> [The task]: Transcribe the material from its first line onward, ending with the line that contains "Co-folded model of" and adding nothing beyond it.

---

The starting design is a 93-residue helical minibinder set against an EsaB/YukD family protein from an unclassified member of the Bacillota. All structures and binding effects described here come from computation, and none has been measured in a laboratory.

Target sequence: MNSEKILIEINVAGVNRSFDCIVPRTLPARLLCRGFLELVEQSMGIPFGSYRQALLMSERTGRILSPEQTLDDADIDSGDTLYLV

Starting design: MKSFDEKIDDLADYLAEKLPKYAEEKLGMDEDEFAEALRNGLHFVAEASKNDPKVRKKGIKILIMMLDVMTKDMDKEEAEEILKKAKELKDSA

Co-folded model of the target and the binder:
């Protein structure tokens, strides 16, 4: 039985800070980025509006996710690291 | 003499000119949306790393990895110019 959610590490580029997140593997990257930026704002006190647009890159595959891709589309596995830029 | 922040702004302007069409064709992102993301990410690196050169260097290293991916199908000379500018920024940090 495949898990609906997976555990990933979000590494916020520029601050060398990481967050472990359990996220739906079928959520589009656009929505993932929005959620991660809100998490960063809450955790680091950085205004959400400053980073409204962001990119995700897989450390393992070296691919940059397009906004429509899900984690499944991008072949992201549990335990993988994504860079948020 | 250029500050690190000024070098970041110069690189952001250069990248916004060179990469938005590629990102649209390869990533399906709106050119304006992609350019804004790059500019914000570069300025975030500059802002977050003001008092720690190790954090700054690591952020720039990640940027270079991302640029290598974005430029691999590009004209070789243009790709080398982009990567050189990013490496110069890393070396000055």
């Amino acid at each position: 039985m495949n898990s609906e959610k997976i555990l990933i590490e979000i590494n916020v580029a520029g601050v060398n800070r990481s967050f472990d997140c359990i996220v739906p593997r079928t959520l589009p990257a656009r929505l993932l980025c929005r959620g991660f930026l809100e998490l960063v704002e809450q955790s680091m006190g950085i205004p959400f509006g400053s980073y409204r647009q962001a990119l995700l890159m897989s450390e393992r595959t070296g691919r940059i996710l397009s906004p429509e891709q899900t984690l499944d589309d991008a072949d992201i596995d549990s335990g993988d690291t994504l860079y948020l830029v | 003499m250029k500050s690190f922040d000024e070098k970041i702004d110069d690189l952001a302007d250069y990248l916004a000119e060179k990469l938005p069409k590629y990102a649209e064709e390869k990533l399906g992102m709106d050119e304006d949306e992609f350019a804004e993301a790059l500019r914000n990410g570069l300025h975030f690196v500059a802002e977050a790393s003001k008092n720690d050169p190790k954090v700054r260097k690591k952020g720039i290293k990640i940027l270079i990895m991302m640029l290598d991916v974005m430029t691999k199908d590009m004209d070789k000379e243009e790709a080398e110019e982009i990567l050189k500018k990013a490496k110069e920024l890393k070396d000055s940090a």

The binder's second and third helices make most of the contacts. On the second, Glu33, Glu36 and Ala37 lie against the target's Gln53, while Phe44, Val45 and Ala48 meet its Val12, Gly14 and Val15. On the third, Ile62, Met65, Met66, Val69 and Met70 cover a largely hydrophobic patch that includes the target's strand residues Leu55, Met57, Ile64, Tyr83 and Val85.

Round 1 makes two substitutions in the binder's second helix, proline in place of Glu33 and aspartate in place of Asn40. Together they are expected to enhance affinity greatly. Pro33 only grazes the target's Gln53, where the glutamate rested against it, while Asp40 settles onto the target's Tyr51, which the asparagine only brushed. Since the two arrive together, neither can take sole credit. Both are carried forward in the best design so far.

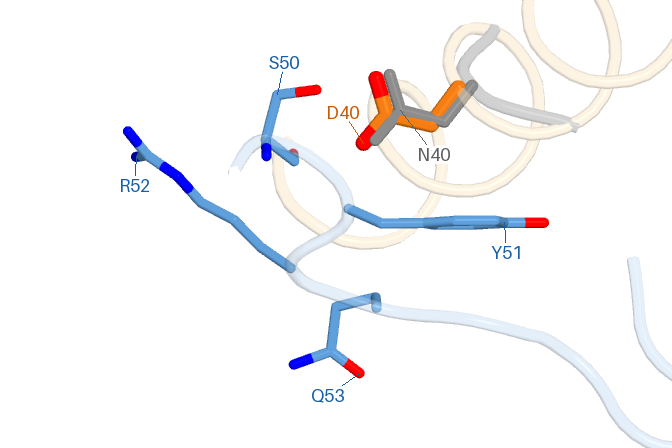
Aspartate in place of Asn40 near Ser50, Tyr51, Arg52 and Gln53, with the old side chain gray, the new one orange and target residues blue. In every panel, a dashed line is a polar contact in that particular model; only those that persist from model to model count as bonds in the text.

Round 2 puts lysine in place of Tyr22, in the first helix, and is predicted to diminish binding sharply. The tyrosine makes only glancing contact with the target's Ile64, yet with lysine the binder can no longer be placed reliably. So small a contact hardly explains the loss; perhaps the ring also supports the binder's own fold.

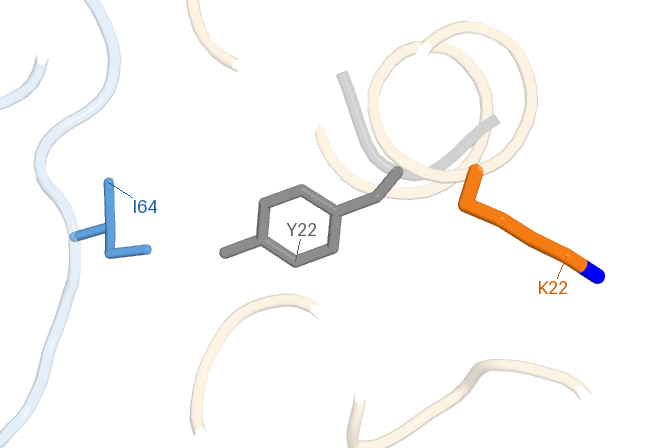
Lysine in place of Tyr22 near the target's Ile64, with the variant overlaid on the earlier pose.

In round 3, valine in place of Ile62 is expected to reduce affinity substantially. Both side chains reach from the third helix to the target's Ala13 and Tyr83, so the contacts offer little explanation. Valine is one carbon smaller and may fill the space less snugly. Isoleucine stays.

---

> [Answer for this exercise]:
The starting design is a 93-residue helical minibinder set against an EsaB/YukD family protein from an unclassified member of the Bacillota. All structures and binding effects described here come from computation, and none has been measured in a laboratory.

Target sequence: MNSEKILIEINVAGVNRSFDCIVPRTLPARLLCRGFLELVEQSMGIPFGSYRQALLMSERTGRILSPEQTLDDADIDSGDTLYLV

Starting design: MKSFDEKIDDLADYLAEKLPKYAEEKLGMDEDEFAEALRNGLHFVAEASKNDPKVRKKGIKILIMMLDVMTKDMDKEEAEEILKKAKELKDSA

Co-folded model of the target and the binder:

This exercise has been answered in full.